University of Texas at Austin

 

 

The project, Re-Collecting Rome: A Diachronic Guide to the City, explores the urban fabric of Rome using the section, the representational tool used to expose a structure as if it were cut/drawn through by an intersecting plane.† While the plan has been the prevalent means of documenting Rome and all other cities, it remains a singular moment in history- in fact, one may suggest it can never escape the present. The section, on the other hand, is a diachronic cut that spans time and space exposing a network of associative linkages, which can read forward and backward, up, down, and  across. The work, in drawings, models and text, discloses a mnemonic context, which crosses and links the distinct histories of Rome.

 

This investigation of the two Romes, pagan and Christian, references the archeological-architectural methods employed by Giovanni Battista Piranesi in his Il Campo Marzio of 1762. In Piranesi's reconstruction of the field of Mars, he identified and mapped, through combined text and drawing, urban elements in six historical periods based on images, artifacts and texts of the past.
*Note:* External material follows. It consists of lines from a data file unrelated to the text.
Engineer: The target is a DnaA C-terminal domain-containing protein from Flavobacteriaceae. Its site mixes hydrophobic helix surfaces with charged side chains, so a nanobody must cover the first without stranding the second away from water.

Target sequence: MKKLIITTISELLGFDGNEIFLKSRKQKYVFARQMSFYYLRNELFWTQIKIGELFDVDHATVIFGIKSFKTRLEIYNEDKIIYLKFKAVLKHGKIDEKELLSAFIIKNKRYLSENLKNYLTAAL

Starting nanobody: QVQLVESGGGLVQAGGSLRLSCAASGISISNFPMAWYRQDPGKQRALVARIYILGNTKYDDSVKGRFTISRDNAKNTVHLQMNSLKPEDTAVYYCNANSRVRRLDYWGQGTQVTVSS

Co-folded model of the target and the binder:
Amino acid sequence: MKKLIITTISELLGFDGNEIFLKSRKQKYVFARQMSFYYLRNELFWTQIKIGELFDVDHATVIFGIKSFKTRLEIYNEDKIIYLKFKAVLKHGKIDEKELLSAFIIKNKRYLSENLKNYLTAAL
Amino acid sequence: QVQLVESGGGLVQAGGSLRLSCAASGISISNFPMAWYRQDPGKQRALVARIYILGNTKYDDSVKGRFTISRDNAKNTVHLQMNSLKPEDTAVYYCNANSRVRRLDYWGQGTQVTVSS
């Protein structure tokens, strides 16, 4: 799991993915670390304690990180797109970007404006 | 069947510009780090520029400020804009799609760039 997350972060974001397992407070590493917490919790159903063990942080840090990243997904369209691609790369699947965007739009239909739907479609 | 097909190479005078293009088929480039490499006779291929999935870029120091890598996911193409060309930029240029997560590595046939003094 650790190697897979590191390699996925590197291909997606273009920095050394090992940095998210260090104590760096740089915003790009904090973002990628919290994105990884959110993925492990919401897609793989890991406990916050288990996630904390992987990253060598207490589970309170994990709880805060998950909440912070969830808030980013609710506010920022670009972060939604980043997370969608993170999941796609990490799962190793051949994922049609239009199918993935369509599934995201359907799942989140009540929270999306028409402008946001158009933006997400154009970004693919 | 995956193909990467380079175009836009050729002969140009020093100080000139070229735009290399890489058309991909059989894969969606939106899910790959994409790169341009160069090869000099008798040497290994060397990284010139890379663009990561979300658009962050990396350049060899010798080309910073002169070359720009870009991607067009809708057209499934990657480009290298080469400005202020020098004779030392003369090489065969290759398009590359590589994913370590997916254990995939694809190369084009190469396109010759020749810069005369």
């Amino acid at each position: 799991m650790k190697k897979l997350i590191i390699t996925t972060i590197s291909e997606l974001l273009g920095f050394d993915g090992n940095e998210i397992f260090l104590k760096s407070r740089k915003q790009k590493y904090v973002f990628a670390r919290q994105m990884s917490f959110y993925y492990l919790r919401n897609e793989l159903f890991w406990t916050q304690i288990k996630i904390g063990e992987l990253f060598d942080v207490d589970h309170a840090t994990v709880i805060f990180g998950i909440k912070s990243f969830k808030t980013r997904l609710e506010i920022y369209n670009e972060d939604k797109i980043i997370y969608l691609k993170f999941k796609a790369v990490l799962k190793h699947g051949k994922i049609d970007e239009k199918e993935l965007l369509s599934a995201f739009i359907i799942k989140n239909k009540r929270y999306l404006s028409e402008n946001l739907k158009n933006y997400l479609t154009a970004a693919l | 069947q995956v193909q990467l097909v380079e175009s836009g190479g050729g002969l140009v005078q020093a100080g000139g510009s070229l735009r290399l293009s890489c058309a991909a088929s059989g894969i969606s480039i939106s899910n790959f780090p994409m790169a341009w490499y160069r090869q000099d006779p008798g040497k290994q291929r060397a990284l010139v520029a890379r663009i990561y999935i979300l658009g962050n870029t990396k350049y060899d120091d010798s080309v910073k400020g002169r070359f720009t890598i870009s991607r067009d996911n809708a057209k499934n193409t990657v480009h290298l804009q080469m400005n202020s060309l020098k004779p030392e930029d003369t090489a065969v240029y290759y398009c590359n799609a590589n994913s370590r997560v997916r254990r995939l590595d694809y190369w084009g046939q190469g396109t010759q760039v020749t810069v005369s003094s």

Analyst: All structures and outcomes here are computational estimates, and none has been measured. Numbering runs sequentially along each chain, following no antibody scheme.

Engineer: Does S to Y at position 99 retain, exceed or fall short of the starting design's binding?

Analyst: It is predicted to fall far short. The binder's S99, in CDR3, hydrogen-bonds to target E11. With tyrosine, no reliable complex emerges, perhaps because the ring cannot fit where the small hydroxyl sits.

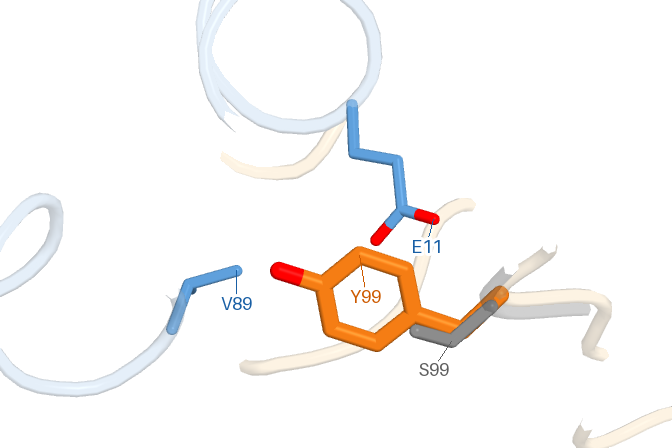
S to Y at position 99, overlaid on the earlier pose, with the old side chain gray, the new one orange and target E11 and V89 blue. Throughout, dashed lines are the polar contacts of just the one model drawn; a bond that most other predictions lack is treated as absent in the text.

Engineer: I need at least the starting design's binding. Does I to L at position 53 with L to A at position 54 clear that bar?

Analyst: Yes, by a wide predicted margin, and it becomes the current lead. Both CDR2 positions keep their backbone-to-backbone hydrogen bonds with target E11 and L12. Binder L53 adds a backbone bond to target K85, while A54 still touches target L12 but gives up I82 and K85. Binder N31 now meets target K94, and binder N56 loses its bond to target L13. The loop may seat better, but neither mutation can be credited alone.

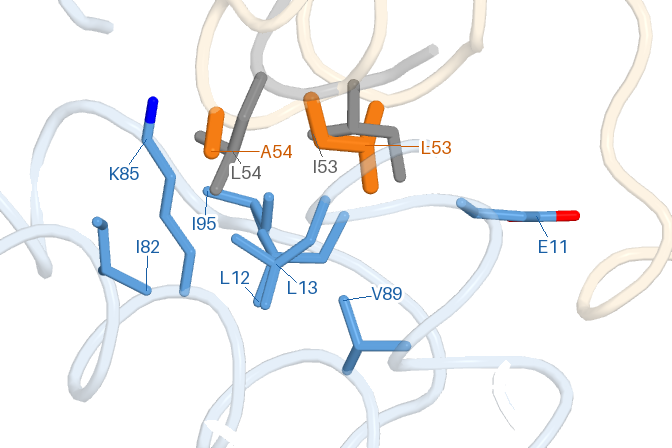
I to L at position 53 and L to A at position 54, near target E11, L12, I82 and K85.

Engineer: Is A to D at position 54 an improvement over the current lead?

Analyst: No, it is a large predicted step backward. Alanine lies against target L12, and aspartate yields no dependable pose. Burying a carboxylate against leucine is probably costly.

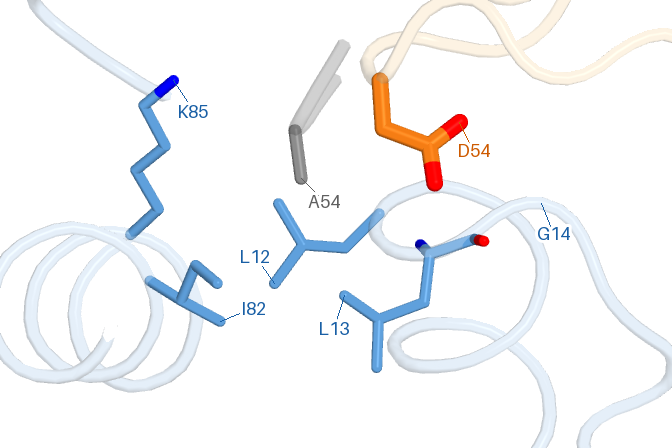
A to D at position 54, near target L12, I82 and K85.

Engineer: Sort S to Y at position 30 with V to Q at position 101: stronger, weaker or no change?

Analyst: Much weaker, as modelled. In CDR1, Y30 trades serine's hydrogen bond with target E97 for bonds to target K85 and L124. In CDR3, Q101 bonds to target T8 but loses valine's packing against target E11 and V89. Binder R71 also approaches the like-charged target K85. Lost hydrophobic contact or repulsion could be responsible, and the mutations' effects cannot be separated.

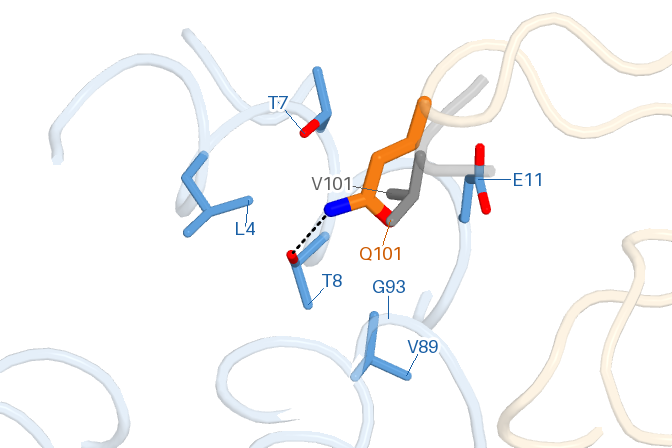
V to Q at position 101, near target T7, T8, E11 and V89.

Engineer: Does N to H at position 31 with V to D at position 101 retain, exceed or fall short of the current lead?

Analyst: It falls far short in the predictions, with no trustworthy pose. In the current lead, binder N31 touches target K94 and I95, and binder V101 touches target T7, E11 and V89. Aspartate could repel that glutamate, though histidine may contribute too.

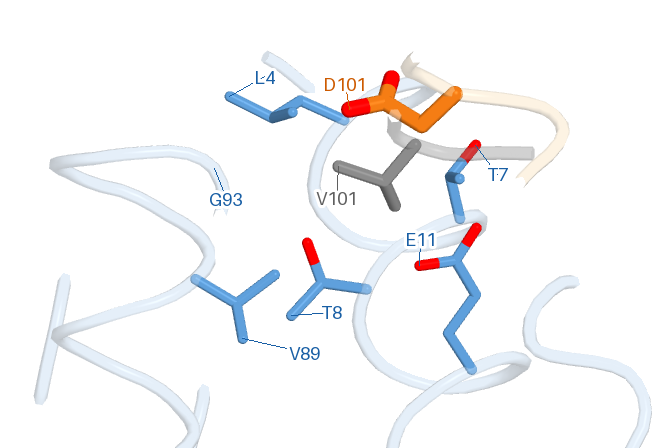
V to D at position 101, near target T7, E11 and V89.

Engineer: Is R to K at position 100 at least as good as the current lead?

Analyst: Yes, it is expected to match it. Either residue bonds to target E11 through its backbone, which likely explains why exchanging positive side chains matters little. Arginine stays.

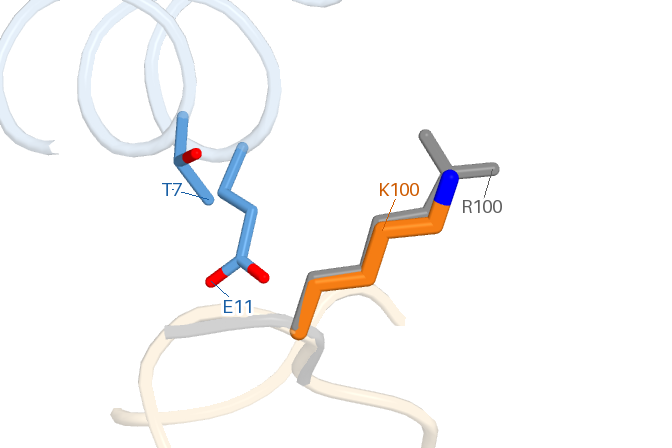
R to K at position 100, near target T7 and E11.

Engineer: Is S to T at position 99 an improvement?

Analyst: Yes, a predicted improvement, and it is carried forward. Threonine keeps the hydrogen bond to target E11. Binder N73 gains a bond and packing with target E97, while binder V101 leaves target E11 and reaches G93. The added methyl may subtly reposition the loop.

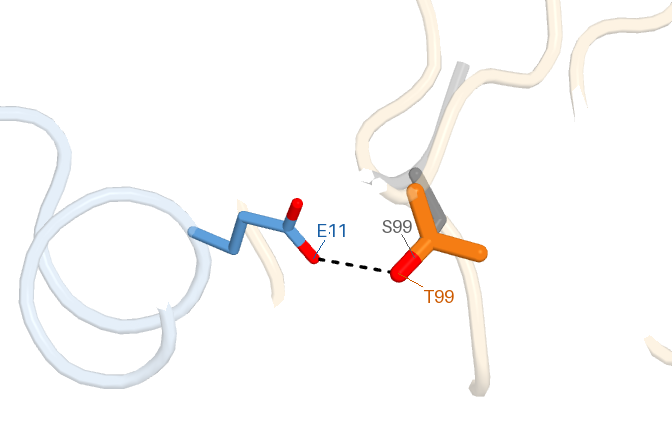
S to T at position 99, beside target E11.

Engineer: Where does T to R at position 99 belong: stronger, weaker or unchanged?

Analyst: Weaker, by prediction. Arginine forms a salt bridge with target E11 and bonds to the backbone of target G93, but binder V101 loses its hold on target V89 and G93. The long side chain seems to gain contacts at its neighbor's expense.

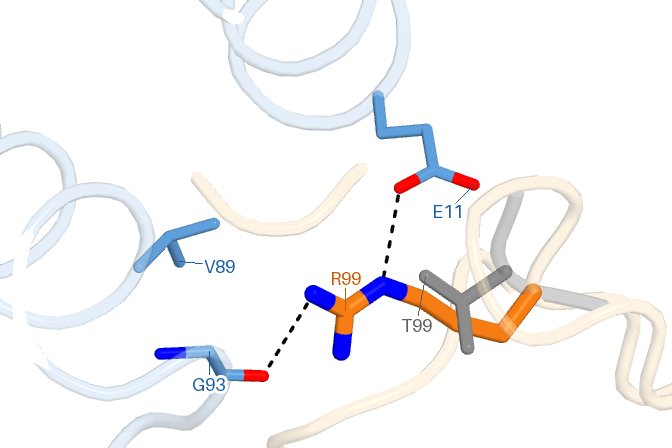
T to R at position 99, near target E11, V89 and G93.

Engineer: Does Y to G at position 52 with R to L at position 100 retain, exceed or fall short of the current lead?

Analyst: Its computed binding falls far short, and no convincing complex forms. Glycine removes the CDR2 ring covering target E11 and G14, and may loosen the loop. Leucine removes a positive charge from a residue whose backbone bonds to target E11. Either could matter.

Each plate, interweaving image and text is a network of precise urban references fixing an inventive landscape of juxtaposed times and places. The drawings and models, like that of Piranesi's, are not illustrative of a known condition but rather an active exploration, an analytic projection grounded by certain trues.

 

As the pagan Rome expands and the Christian Rome converges, the project follows the trajectories (historical, political, religious, mythical) of the routes traveled. These overlaps are inextricably fixed within the land and cityscape. The spatial and temporal intersections structure the emphasis of writings and drawings as well as provide referential markers to guide the reader's paths through the body of the work from beginning to end. Texts, artifacts and images are recollected, recombined within the present to reconstruct events of myth and history. The drawings and models cut across the Roman topography, creating new journeys, simultaneously spatial and temporal.

 

The project supports the collaboration between drawing and text, theory and practice, using the section as an intersecting plane linking the history of events and the history of places. Through parallel investigations -an interwoven analysis of visual image and text- the convergences, physical and metaphysical, between the pagan and Christian nations are exposed.